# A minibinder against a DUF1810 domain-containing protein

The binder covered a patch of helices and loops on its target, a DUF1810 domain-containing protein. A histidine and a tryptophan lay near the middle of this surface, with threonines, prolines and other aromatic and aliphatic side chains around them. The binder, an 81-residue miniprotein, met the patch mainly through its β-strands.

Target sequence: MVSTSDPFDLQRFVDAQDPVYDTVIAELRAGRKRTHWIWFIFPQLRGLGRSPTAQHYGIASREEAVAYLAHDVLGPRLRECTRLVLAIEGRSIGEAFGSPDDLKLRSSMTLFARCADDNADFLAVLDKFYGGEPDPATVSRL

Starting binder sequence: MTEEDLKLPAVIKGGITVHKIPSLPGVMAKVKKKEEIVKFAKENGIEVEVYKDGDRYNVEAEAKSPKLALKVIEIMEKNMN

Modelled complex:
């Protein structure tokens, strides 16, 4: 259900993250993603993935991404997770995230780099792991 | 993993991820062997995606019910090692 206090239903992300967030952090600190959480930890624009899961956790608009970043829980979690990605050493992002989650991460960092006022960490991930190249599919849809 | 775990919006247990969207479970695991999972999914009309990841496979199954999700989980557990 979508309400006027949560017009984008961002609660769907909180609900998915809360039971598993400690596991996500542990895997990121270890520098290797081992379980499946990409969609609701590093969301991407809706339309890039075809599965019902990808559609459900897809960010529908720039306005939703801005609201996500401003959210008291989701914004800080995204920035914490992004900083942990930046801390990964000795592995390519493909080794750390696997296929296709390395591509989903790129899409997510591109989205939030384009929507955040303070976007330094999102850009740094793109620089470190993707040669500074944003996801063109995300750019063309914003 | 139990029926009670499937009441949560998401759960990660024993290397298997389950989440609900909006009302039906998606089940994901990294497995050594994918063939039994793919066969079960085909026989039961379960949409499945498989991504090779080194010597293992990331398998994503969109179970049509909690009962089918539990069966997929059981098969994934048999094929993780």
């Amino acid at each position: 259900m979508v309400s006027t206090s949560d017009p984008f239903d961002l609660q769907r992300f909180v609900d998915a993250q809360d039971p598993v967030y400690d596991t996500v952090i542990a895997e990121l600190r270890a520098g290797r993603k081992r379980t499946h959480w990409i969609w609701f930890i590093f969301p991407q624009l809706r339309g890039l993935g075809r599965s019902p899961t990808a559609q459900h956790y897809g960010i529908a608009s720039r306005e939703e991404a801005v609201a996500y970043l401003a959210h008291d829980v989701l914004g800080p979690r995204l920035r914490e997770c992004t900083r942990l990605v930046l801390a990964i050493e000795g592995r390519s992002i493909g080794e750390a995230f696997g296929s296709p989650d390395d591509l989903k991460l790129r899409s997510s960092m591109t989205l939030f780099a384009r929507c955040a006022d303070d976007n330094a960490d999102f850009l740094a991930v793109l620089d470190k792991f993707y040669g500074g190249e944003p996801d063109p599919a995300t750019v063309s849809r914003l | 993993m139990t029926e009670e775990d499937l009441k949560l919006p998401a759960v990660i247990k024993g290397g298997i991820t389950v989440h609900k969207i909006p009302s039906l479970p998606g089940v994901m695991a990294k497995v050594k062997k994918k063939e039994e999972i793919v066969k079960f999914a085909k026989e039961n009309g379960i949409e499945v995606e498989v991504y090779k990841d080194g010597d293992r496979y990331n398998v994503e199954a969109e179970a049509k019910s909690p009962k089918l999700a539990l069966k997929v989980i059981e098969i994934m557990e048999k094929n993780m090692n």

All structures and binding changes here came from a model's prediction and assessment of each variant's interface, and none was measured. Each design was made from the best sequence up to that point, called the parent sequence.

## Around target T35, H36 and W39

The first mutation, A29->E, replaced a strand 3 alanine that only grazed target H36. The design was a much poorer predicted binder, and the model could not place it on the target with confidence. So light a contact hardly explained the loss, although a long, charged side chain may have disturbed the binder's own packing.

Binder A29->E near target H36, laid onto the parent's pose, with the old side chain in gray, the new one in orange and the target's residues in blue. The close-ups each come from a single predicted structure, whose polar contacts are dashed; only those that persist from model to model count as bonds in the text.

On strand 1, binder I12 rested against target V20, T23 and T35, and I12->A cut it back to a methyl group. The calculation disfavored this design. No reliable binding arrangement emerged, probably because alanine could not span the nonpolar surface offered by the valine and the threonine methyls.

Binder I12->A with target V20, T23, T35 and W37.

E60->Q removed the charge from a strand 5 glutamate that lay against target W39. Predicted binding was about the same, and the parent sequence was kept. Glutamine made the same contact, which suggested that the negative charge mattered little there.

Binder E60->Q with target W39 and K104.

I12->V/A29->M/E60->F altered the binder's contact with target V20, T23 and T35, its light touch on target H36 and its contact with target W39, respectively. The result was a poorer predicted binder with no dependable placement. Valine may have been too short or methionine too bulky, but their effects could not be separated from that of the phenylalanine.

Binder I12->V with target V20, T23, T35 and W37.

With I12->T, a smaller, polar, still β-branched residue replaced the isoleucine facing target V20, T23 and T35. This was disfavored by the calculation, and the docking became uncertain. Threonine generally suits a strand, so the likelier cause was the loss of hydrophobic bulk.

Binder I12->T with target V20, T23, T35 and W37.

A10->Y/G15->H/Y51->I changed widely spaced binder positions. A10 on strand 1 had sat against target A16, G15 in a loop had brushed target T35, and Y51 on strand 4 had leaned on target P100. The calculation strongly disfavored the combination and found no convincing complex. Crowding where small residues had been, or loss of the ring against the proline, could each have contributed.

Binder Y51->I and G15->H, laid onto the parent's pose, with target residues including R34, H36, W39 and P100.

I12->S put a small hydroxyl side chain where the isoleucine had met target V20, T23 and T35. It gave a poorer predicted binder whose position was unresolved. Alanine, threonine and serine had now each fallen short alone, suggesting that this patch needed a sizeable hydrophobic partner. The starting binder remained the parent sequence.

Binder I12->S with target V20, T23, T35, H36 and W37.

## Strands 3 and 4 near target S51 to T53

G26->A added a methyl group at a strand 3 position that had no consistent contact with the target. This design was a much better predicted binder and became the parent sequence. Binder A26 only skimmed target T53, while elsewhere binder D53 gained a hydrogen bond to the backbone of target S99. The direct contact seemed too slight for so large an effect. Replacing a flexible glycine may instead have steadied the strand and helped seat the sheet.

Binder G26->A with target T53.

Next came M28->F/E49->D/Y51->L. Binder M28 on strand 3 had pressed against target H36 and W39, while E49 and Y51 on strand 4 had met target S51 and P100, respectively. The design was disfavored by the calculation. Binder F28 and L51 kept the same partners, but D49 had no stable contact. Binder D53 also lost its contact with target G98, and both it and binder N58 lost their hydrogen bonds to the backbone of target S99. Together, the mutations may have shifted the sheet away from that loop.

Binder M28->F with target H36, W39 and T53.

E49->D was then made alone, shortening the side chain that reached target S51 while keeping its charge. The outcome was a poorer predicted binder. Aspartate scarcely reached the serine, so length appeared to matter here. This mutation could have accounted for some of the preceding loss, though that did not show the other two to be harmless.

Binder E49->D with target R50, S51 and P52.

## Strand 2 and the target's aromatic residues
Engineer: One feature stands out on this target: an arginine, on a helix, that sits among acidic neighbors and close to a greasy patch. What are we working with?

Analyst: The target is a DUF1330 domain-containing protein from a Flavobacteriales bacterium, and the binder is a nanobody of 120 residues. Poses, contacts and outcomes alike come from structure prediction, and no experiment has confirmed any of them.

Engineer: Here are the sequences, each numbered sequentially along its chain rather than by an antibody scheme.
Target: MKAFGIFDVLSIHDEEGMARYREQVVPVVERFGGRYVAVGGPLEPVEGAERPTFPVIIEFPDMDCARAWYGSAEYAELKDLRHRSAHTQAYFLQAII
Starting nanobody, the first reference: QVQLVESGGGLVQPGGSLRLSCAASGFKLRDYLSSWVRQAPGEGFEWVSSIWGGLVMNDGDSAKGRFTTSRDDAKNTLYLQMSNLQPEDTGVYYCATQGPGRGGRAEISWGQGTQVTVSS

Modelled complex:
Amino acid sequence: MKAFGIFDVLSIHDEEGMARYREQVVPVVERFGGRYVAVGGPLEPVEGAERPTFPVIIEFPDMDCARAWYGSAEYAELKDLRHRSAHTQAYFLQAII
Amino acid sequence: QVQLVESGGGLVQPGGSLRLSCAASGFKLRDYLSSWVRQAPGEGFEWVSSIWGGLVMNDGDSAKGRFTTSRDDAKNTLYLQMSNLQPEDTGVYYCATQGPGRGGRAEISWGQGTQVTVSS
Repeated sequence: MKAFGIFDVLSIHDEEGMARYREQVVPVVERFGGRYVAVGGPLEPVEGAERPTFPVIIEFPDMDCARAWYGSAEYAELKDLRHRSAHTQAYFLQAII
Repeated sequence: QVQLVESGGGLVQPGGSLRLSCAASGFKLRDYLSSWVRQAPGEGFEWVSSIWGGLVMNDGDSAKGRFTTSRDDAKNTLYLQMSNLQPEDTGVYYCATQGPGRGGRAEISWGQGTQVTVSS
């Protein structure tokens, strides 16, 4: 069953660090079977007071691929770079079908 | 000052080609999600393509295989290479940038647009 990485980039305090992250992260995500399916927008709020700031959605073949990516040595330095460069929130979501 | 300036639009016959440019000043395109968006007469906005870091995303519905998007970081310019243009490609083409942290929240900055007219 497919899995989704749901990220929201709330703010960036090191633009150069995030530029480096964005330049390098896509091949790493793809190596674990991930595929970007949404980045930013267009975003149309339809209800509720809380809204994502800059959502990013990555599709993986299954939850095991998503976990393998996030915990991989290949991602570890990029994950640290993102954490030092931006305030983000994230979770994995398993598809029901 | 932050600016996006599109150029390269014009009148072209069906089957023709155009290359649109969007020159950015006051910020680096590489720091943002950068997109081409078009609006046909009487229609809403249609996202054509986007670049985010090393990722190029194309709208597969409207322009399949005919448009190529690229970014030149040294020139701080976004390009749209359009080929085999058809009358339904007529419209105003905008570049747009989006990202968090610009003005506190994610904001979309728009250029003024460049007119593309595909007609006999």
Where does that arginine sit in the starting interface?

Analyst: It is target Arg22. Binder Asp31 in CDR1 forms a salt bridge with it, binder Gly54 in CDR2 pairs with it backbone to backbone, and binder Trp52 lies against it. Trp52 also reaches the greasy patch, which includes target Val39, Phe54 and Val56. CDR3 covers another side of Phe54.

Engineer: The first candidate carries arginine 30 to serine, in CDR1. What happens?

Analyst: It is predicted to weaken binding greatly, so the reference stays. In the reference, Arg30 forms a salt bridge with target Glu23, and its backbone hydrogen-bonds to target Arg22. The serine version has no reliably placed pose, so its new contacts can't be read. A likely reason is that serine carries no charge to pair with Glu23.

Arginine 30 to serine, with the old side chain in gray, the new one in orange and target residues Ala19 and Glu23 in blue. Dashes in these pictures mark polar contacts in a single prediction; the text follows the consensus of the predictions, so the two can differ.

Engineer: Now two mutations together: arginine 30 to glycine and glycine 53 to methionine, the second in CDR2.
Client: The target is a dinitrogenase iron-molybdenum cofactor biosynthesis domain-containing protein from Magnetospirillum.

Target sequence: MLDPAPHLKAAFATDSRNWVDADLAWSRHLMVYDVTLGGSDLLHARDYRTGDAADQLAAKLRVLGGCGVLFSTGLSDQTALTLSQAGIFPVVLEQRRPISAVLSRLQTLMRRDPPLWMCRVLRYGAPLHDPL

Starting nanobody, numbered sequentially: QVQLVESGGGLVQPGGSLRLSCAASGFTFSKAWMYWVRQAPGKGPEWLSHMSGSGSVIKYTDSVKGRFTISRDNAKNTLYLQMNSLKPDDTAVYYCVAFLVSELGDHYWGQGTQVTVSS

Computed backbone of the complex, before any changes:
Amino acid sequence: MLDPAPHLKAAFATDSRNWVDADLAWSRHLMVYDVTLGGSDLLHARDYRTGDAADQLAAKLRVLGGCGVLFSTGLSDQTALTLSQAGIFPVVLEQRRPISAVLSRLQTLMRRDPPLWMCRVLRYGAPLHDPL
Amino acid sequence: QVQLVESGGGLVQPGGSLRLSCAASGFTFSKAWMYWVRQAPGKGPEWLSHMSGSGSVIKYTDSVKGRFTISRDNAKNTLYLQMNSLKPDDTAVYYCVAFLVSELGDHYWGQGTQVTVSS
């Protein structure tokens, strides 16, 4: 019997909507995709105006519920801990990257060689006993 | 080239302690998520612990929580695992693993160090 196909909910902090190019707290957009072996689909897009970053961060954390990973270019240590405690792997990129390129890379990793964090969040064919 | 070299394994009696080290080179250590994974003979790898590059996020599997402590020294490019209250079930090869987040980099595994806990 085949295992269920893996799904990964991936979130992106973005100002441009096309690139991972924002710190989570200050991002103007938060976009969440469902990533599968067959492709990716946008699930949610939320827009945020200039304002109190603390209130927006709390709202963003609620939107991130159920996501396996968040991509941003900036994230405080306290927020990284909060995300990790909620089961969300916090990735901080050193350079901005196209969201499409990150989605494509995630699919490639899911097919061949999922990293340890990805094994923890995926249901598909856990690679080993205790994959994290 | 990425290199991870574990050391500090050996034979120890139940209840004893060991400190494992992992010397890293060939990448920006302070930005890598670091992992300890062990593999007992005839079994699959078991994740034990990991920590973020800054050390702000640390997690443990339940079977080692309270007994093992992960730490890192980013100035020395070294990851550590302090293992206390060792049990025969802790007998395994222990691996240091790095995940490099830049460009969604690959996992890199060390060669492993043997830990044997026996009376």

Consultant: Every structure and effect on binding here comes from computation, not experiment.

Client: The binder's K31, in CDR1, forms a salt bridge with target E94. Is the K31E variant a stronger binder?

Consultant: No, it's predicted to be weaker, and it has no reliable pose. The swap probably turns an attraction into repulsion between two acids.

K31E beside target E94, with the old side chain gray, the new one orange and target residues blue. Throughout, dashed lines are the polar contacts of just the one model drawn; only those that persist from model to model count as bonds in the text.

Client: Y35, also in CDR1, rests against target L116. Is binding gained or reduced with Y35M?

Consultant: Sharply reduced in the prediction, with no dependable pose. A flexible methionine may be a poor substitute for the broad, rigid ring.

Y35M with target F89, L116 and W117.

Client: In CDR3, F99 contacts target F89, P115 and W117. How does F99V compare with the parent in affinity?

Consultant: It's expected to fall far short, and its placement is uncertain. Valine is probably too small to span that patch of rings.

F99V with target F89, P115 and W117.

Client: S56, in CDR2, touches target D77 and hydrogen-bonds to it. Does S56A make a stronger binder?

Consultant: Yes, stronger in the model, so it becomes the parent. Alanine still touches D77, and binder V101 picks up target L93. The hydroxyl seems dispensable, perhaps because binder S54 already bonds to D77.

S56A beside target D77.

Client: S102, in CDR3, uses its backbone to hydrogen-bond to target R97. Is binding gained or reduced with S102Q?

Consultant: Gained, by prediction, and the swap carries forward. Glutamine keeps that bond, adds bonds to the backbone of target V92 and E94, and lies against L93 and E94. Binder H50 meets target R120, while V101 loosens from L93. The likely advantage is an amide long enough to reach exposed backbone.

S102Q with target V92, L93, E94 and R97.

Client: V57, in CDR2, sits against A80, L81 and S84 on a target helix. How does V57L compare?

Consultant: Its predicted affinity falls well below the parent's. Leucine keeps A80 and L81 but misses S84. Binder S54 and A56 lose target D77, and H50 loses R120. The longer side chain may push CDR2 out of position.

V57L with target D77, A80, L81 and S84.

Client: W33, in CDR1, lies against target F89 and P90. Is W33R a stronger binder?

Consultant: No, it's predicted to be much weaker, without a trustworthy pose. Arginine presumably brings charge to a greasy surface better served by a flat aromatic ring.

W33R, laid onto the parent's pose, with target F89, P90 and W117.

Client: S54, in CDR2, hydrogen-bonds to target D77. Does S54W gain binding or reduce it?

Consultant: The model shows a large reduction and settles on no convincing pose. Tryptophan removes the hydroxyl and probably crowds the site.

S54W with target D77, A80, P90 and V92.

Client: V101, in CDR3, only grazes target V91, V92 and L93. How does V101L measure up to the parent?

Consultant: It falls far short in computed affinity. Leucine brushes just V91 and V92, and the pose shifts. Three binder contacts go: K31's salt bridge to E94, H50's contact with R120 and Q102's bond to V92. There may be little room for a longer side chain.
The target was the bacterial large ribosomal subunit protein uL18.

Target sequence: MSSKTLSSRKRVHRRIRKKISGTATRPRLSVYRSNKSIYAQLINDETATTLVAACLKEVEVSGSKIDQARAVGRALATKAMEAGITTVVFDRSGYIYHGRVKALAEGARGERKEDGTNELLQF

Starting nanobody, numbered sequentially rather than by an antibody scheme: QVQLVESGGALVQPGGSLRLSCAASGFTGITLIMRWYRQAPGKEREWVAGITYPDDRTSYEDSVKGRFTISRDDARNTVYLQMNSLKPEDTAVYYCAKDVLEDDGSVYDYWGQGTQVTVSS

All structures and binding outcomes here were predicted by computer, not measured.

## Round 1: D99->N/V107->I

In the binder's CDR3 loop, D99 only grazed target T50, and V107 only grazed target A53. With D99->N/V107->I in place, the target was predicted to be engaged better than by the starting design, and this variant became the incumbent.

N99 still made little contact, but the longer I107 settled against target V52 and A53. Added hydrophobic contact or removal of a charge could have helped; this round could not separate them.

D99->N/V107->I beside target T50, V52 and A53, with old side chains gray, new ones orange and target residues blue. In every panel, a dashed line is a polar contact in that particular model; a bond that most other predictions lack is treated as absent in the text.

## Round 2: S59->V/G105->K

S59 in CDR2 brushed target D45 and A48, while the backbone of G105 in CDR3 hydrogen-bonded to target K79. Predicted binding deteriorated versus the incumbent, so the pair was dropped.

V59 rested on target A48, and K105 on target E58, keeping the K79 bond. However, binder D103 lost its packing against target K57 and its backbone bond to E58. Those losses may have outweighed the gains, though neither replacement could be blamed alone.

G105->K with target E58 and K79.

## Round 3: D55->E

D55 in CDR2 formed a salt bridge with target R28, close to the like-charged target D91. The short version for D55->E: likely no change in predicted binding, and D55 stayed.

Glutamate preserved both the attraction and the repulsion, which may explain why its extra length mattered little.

════════════════

| Description of the task |
Wherever the word "been" appears in the entries above, copy that line.

| Written answer |
I12->V/A29->M/E60->F altered the binder's contact with target V20, T23 and T35, its light touch on target H36 and its contact with target W39, respectively. The result was a poorer predicted binder with no dependable placement. Valine may have been too short or methionine too bulky, but their effects could not be separated from that of the phenylalanine.
A10->Y/G15->H/Y51->I changed widely spaced binder positions. A10 on strand 1 had sat against target A16, G15 in a loop had brushed target T35, and Y51 on strand 4 had leaned on target P100. The calculation strongly disfavored the combination and found no convincing complex. Crowding where small residues had been, or loss of the ring against the proline, could each have contributed.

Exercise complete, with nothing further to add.